• _What you should do_
Working from the records below, repeat exactly the lines starting at the line that contains "Thr36 to Trp is" and ending at the line that contains "Consultant: The modelled", inclusive.

:: Material to process ::

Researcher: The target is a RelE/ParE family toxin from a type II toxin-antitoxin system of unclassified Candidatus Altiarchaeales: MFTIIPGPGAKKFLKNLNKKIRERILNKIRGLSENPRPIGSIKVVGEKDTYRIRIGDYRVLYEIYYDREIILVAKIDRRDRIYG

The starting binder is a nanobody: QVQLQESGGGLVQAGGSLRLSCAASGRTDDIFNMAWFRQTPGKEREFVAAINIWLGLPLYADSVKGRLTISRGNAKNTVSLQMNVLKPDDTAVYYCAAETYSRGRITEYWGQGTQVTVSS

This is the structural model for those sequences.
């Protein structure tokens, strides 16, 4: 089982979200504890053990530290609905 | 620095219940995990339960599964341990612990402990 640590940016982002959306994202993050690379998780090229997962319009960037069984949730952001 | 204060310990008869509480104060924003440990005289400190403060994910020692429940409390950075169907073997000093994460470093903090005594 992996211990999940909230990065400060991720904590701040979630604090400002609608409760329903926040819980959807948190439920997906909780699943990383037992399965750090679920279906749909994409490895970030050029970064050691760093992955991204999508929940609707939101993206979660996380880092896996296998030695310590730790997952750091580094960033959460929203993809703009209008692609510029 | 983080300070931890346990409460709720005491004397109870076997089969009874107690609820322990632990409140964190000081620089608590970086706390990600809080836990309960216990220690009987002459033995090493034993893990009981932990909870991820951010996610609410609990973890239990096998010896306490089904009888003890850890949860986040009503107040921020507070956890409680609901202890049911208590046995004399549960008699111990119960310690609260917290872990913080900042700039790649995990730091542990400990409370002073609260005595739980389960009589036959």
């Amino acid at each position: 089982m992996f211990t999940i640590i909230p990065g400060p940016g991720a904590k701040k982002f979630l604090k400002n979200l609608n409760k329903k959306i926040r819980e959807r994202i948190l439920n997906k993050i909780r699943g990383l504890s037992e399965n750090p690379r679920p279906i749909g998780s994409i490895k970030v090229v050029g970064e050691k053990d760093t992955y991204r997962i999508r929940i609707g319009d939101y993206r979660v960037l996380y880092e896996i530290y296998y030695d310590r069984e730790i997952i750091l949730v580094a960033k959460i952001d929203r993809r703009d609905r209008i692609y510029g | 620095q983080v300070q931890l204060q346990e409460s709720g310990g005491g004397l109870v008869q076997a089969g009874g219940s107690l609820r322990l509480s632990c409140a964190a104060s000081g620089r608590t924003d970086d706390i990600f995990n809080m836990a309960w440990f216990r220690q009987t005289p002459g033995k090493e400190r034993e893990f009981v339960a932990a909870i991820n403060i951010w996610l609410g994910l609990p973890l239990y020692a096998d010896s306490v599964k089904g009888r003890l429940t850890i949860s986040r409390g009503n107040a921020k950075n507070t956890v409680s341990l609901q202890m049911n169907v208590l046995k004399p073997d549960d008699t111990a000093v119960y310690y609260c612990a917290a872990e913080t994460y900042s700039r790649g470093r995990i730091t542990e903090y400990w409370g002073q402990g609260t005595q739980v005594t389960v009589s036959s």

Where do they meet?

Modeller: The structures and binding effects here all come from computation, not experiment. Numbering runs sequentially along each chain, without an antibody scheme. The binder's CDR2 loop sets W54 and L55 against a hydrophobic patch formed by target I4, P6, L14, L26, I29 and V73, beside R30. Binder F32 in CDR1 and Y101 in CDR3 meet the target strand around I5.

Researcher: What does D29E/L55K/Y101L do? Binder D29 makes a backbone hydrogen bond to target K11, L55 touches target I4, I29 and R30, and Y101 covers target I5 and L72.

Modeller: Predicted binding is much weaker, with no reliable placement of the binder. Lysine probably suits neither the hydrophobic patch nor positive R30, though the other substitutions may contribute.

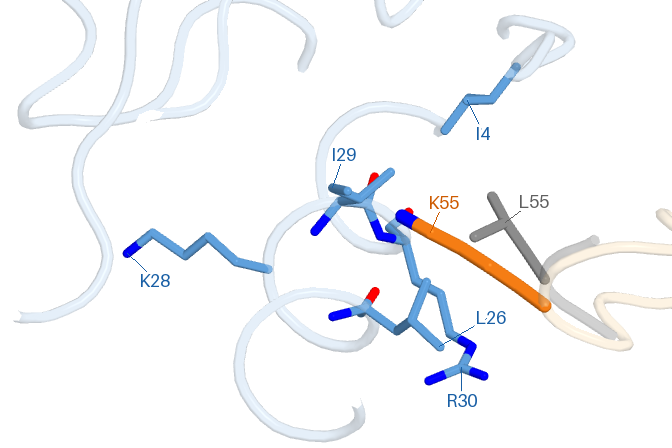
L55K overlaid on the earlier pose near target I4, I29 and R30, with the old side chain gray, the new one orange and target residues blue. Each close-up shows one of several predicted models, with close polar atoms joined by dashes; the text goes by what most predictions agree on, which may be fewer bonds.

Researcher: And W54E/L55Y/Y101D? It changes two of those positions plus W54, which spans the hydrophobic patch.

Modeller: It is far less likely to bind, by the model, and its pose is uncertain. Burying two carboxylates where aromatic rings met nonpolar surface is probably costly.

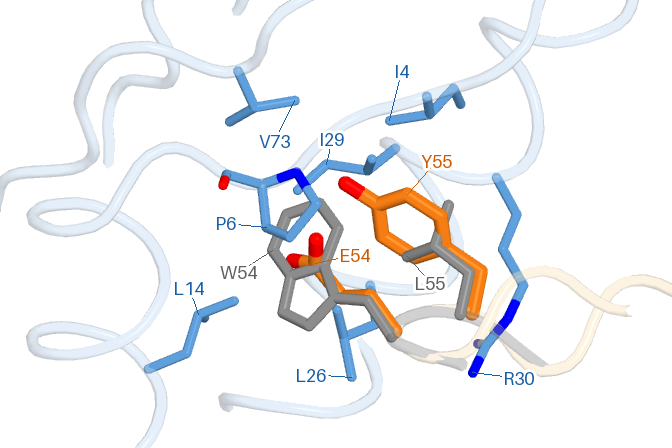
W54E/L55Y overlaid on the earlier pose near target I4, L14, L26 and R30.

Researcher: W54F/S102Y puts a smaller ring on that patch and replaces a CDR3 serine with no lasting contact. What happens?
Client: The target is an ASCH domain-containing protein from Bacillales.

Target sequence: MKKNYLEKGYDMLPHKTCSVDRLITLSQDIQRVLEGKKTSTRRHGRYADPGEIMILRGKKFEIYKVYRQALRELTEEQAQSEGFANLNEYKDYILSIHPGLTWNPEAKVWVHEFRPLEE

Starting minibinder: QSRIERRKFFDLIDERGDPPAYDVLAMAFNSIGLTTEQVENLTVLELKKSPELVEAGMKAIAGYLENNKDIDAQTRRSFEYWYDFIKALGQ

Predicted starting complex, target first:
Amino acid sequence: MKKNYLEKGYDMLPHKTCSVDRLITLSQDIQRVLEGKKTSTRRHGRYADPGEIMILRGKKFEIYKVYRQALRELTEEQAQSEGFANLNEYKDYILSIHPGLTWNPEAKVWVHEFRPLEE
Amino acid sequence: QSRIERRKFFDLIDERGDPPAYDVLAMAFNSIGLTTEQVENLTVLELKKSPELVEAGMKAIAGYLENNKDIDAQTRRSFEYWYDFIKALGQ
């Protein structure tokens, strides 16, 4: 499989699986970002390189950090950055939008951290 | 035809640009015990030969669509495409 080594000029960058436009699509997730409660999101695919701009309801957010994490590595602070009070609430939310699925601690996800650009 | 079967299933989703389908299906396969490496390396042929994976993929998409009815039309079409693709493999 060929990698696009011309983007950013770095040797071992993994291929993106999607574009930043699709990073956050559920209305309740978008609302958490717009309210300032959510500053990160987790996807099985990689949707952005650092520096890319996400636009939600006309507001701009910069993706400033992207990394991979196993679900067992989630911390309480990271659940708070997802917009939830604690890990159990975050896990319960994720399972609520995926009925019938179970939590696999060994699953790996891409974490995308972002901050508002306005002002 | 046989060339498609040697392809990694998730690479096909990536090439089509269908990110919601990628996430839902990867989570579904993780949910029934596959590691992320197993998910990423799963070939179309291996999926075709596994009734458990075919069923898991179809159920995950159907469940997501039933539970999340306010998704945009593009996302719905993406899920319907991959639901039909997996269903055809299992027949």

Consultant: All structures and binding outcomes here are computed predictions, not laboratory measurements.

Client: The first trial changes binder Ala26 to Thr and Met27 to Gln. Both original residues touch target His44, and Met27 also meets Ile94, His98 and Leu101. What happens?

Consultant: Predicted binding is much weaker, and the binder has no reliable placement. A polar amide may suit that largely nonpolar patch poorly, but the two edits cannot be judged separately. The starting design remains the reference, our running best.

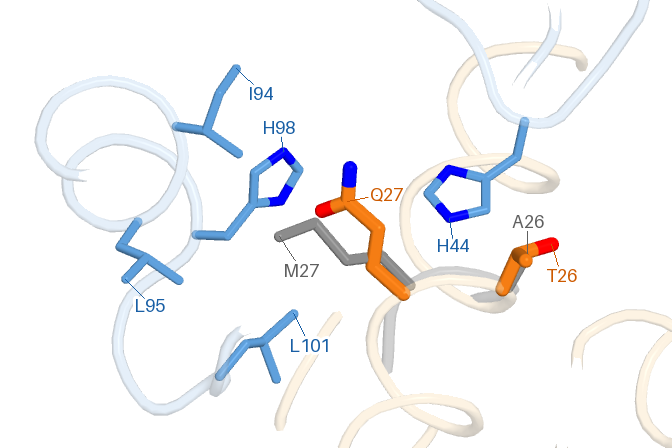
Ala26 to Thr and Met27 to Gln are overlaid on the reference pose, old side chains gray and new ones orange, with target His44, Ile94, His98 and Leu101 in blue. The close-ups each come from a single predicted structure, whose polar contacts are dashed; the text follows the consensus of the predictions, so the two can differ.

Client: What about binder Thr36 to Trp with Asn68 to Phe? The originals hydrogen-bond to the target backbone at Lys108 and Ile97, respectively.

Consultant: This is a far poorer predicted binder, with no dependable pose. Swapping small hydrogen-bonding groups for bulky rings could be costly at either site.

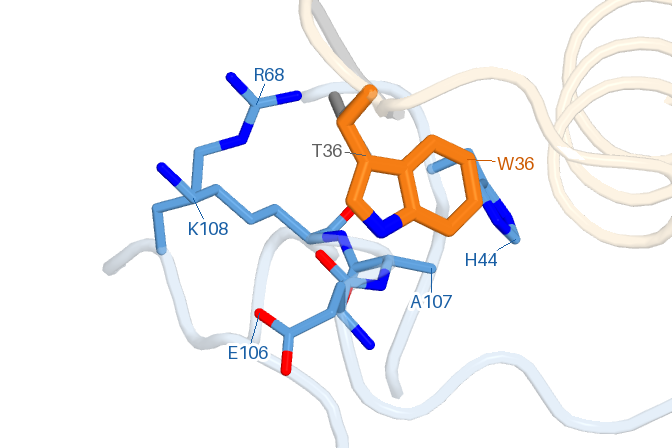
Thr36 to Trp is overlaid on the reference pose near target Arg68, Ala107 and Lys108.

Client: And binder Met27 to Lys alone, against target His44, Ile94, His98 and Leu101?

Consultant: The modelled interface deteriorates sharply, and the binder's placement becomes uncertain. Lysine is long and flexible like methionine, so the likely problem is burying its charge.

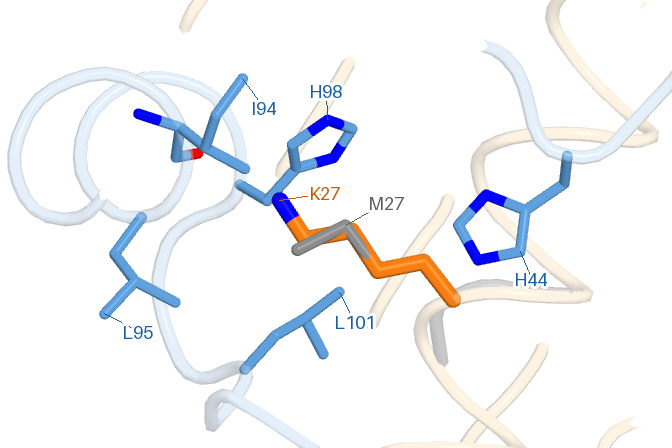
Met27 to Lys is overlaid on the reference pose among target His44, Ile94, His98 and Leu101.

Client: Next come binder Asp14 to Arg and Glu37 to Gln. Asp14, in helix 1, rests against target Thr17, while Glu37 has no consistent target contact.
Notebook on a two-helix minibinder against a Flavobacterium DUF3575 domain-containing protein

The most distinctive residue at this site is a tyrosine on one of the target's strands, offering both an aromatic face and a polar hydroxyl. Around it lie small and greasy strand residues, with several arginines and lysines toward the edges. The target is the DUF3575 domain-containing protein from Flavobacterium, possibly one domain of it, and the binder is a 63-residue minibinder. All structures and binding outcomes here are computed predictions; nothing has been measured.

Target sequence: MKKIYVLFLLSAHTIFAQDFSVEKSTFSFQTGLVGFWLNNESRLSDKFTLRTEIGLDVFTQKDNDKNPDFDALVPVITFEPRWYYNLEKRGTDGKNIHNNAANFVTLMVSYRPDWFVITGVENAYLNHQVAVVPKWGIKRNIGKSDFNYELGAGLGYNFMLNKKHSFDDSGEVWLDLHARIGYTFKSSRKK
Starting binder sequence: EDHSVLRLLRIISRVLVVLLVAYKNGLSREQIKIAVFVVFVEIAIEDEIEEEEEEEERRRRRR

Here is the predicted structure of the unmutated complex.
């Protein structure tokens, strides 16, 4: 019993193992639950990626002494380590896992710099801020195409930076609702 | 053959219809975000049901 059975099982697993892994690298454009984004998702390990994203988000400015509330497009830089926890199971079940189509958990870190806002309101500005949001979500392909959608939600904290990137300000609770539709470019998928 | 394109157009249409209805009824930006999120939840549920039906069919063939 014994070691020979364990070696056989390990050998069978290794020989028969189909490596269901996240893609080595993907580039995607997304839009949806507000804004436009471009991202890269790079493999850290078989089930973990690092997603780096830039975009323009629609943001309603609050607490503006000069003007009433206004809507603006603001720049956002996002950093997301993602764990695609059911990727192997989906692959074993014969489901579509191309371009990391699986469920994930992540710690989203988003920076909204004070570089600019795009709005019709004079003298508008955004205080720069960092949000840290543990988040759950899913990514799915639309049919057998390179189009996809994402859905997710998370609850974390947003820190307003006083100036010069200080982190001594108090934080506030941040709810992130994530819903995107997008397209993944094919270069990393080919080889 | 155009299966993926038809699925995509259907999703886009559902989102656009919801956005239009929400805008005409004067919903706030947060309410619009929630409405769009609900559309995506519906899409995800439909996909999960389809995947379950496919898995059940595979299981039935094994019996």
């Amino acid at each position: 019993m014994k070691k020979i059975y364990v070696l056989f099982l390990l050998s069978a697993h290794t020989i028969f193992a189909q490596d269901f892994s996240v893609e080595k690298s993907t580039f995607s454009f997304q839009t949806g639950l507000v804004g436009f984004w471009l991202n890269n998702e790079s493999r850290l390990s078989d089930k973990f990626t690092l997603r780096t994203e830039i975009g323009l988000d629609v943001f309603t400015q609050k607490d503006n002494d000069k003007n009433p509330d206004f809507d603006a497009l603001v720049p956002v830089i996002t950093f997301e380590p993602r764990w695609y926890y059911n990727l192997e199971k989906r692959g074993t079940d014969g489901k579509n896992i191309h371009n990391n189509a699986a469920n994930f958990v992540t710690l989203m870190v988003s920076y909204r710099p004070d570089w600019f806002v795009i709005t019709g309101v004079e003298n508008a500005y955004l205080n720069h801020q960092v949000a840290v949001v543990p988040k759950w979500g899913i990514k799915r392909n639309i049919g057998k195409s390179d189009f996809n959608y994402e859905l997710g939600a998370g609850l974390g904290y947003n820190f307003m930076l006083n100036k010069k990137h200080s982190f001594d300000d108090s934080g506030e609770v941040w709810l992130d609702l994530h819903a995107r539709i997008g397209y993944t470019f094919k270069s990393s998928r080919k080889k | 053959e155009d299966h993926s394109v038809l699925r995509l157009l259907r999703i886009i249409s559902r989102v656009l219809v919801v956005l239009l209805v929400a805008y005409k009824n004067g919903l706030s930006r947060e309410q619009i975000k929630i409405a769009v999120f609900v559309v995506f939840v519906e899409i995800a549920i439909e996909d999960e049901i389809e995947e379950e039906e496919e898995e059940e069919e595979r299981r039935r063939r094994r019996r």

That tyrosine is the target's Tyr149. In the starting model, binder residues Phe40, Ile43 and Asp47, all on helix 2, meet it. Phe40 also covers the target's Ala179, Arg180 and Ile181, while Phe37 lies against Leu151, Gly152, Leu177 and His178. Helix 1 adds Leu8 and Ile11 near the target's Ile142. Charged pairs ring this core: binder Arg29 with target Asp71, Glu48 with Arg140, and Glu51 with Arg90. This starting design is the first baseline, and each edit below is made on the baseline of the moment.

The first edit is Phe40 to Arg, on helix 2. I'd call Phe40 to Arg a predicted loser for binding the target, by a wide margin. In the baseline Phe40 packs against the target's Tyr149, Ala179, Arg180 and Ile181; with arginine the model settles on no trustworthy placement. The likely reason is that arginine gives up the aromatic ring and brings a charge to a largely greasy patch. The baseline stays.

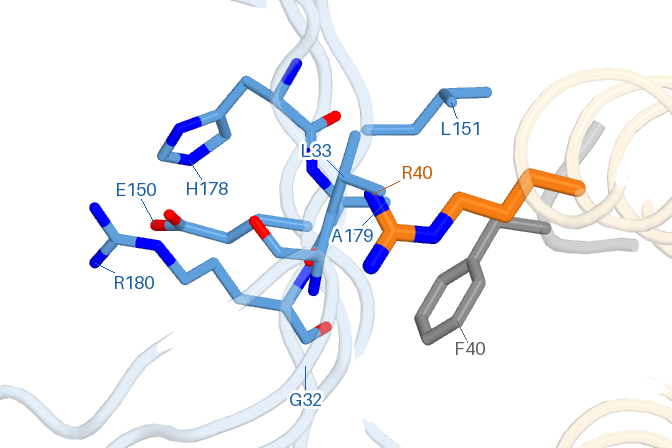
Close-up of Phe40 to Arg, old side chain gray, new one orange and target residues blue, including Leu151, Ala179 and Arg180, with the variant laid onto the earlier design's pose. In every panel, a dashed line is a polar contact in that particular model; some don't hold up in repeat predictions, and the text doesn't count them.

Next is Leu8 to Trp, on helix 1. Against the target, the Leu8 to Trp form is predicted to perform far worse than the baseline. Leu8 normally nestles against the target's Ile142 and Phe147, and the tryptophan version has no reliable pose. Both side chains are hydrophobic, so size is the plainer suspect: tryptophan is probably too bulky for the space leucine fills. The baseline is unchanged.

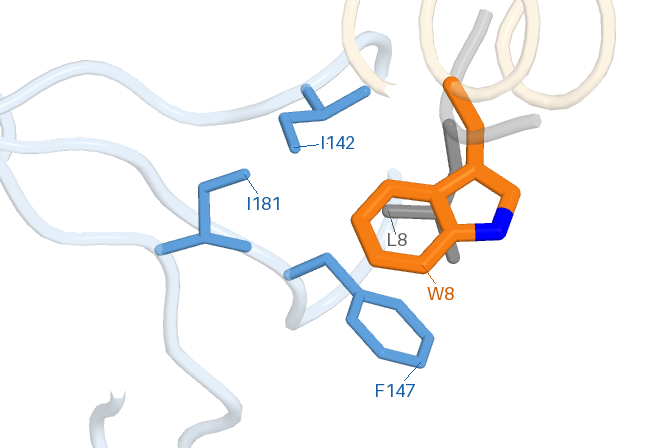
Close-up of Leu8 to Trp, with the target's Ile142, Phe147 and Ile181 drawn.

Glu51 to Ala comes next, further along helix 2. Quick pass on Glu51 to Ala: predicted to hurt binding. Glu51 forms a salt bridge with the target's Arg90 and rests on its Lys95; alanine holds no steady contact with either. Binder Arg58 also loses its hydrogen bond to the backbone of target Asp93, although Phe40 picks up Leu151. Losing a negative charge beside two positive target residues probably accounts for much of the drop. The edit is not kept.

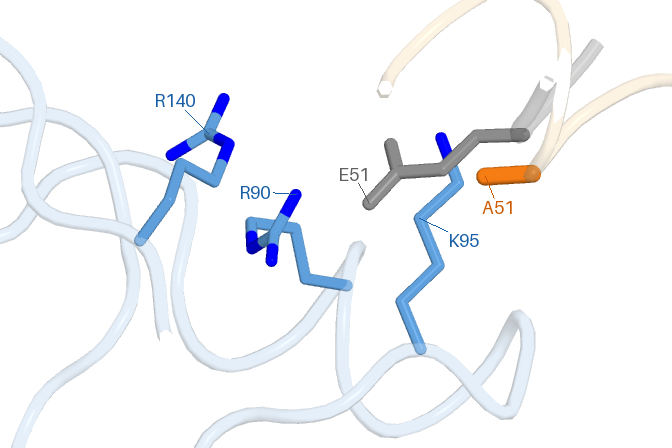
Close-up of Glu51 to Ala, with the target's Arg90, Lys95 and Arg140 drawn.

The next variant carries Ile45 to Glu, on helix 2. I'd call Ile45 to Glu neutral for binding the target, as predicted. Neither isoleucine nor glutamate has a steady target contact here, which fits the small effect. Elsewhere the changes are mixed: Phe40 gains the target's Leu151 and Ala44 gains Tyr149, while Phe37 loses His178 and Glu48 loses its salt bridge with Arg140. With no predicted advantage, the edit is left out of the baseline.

:::

• _Task result_
Thr36 to Trp is overlaid on the reference pose near target Arg68, Ala107 and Lys108.

Client: And binder Met27 to Lys alone, against target His44, Ile94, His98 and Leu101?

Consultant: The modelled interface deteriorates sharply, and the binder's placement becomes uncertain. Lysine is long and flexible like methionine, so the likely problem is burying its charge.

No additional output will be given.